## Records for the exercise:
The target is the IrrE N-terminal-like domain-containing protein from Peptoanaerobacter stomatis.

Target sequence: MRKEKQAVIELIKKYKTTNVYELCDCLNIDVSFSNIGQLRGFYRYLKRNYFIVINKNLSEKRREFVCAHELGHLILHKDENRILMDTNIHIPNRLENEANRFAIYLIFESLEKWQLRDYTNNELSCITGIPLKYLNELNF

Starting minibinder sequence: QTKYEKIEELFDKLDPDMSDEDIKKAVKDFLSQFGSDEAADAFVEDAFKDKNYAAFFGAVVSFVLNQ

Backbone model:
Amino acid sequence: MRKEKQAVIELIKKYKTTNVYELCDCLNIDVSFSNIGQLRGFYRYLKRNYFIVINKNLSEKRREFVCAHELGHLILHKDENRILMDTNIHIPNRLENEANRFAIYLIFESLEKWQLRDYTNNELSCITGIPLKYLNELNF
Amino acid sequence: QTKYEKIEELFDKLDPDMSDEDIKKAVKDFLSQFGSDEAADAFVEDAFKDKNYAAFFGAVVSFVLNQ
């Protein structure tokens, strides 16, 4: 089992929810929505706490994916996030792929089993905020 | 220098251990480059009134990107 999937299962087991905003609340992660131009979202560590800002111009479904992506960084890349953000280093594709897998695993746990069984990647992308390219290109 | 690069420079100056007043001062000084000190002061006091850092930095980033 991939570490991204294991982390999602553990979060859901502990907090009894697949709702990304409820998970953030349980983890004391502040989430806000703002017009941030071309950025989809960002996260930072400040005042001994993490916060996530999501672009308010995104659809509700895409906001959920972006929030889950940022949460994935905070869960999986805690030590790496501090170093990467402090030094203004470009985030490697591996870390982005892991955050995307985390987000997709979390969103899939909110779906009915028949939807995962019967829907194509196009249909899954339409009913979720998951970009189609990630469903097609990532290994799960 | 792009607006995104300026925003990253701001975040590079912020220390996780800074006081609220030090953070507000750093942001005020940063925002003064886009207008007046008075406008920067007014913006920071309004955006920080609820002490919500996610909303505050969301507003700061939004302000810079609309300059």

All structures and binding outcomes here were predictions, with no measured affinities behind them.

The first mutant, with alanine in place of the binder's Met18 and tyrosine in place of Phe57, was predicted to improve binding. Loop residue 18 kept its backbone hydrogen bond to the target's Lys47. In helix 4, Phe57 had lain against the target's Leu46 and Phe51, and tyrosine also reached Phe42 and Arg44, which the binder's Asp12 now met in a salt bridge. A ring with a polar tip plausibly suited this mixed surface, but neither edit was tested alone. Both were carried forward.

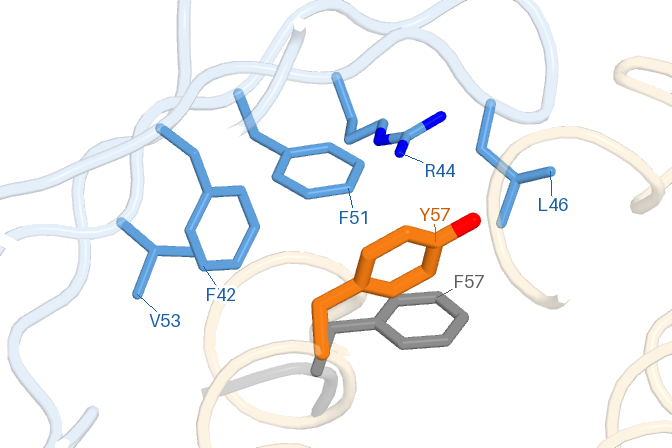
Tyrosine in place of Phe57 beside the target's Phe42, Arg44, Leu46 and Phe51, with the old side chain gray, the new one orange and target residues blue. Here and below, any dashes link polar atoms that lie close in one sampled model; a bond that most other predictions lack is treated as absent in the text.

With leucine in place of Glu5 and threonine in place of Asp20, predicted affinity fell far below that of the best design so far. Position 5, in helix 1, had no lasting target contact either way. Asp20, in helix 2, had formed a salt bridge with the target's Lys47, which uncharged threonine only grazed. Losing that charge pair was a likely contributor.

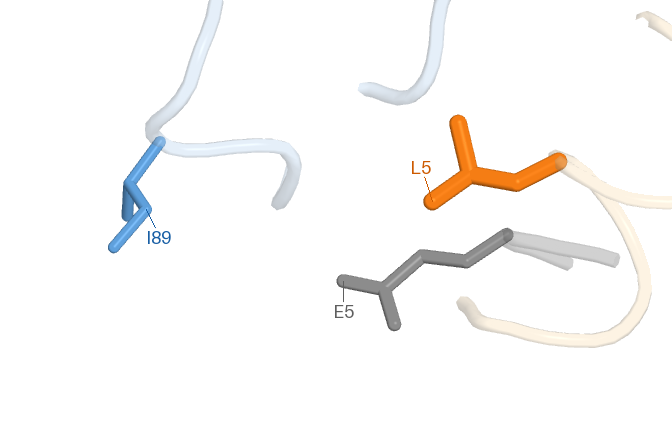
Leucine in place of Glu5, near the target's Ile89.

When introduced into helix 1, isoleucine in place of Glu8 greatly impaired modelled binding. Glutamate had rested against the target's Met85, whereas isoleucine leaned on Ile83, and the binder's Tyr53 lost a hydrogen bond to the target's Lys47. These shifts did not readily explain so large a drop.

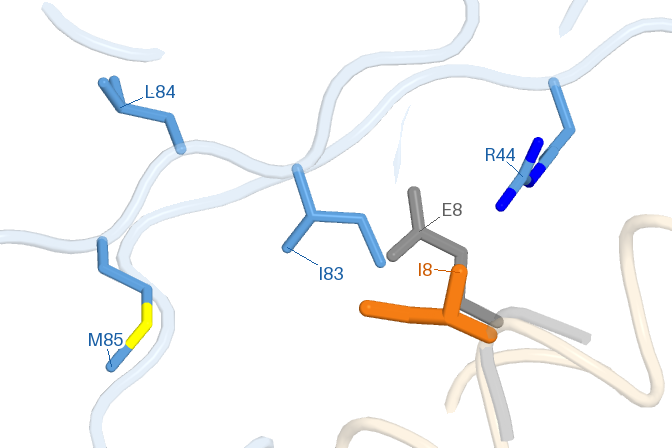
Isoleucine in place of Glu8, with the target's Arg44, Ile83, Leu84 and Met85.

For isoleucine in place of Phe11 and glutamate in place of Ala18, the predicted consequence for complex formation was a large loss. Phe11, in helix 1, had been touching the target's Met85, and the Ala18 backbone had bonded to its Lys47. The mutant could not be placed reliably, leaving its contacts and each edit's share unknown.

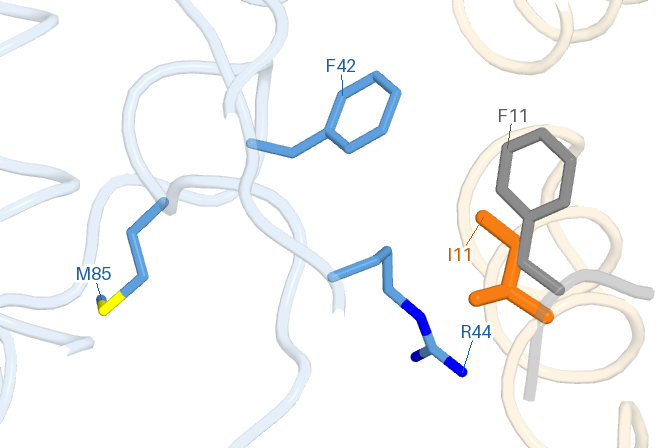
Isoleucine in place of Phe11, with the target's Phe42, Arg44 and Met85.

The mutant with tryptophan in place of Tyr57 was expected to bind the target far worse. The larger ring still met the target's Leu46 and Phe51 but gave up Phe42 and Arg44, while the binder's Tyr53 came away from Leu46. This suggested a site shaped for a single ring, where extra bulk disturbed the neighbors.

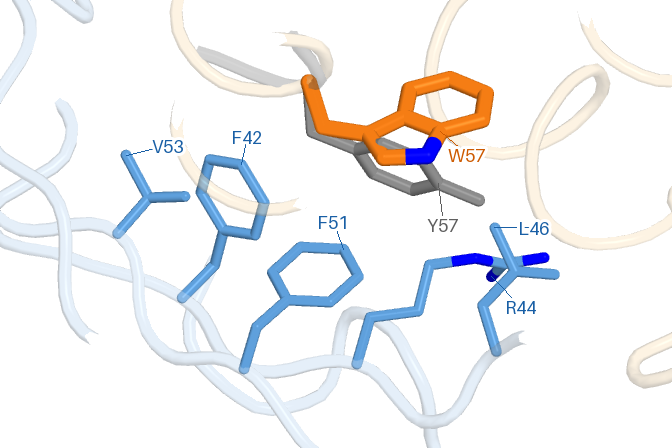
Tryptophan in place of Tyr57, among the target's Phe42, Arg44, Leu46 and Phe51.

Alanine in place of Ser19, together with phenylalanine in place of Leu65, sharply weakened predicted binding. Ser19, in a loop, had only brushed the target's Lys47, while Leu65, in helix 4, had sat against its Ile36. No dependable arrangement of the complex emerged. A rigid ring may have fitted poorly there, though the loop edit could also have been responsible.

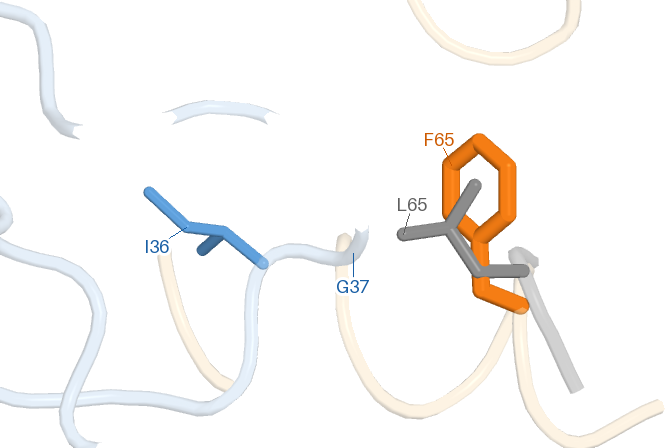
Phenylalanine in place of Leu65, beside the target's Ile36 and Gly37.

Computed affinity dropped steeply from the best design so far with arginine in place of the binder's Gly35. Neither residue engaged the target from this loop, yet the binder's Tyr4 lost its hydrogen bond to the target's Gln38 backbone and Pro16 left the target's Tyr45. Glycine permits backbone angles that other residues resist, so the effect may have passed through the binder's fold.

## What is expected:
All the records need to be retyped word for word, except for the pictures.

## Answer for the task:
The target is the IrrE N-terminal-like domain-containing protein from Peptoanaerobacter stomatis.

Target sequence: MRKEKQAVIELIKKYKTTNVYELCDCLNIDVSFSNIGQLRGFYRYLKRNYFIVINKNLSEKRREFVCAHELGHLILHKDENRILMDTNIHIPNRLENEANRFAIYLIFESLEKWQLRDYTNNELSCITGIPLKYLNELNF

Starting minibinder sequence: QTKYEKIEELFDKLDPDMSDEDIKKAVKDFLSQFGSDEAADAFVEDAFKDKNYAAFFGAVVSFVLNQ

Backbone model:
Amino acid sequence: MRKEKQAVIELIKKYKTTNVYELCDCLNIDVSFSNIGQLRGFYRYLKRNYFIVINKNLSEKRREFVCAHELGHLILHKDENRILMDTNIHIPNRLENEANRFAIYLIFESLEKWQLRDYTNNELSCITGIPLKYLNELNF
Amino acid sequence: QTKYEKIEELFDKLDPDMSDEDIKKAVKDFLSQFGSDEAADAFVEDAFKDKNYAAFFGAVVSFVLNQ
């Protein structure tokens, strides 16, 4: 089992929810929505706490994916996030792929089993905020 | 220098251990480059009134990107 999937299962087991905003609340992660131009979202560590800002111009479904992506960084890349953000280093594709897998695993746990069984990647992308390219290109 | 690069420079100056007043001062000084000190002061006091850092930095980033 991939570490991204294991982390999602553990979060859901502990907090009894697949709702990304409820998970953030349980983890004391502040989430806000703002017009941030071309950025989809960002996260930072400040005042001994993490916060996530999501672009308010995104659809509700895409906001959920972006929030889950940022949460994935905070869960999986805690030590790496501090170093990467402090030094203004470009985030490697591996870390982005892991955050995307985390987000997709979390969103899939909110779906009915028949939807995962019967829907194509196009249909899954339409009913979720998951970009189609990630469903097609990532290994799960 | 792009607006995104300026925003990253701001975040590079912020220390996780800074006081609220030090953070507000750093942001005020940063925002003064886009207008007046008075406008920067007014913006920071309004955006920080609820002490919500996610909303505050969301507003700061939004302000810079609309300059």

All structures and binding outcomes here were predictions, with no measured affinities behind them.

The first mutant, with alanine in place of the binder's Met18 and tyrosine in place of Phe57, was predicted to improve binding. Loop residue 18 kept its backbone hydrogen bond to the target's Lys47. In helix 4, Phe57 had lain against the target's Leu46 and Phe51, and tyrosine also reached Phe42 and Arg44, which the binder's Asp12 now met in a salt bridge. A ring with a polar tip plausibly suited this mixed surface, but neither edit was tested alone. Both were carried forward.

Tyrosine in place of Phe57 beside the target's Phe42, Arg44, Leu46 and Phe51, with the old side chain gray, the new one orange and target residues blue. Here and below, any dashes link polar atoms that lie close in one sampled model; a bond that most other predictions lack is treated as absent in the text.

With leucine in place of Glu5 and threonine in place of Asp20, predicted affinity fell far below that of the best design so far. Position 5, in helix 1, had no lasting target contact either way. Asp20, in helix 2, had formed a salt bridge with the target's Lys47, which uncharged threonine only grazed. Losing that charge pair was a likely contributor.

Leucine in place of Glu5, near the target's Ile89.

When introduced into helix 1, isoleucine in place of Glu8 greatly impaired modelled binding. Glutamate had rested against the target's Met85, whereas isoleucine leaned on Ile83, and the binder's Tyr53 lost a hydrogen bond to the target's Lys47. These shifts did not readily explain so large a drop.

Isoleucine in place of Glu8, with the target's Arg44, Ile83, Leu84 and Met85.

For isoleucine in place of Phe11 and glutamate in place of Ala18, the predicted consequence for complex formation was a large loss. Phe11, in helix 1, had been touching the target's Met85, and the Ala18 backbone had bonded to its Lys47. The mutant could not be placed reliably, leaving its contacts and each edit's share unknown.

Isoleucine in place of Phe11, with the target's Phe42, Arg44 and Met85.

The mutant with tryptophan in place of Tyr57 was expected to bind the target far worse. The larger ring still met the target's Leu46 and Phe51 but gave up Phe42 and Arg44, while the binder's Tyr53 came away from Leu46. This suggested a site shaped for a single ring, where extra bulk disturbed the neighbors.

Tryptophan in place of Tyr57, among the target's Phe42, Arg44, Leu46 and Phe51.

Alanine in place of Ser19, together with phenylalanine in place of Leu65, sharply weakened predicted binding. Ser19, in a loop, had only brushed the target's Lys47, while Leu65, in helix 4, had sat against its Ile36. No dependable arrangement of the complex emerged. A rigid ring may have fitted poorly there, though the loop edit could also have been responsible.

Phenylalanine in place of Leu65, beside the target's Ile36 and Gly37.

Computed affinity dropped steeply from the best design so far with arginine in place of the binder's Gly35. Neither residue engaged the target from this loop, yet the binder's Tyr4 lost its hydrogen bond to the target's Gln38 backbone and Pro16 left the target's Tyr45. Glycine permits backbone angles that other residues resist, so the effect may have passed through the binder's fold.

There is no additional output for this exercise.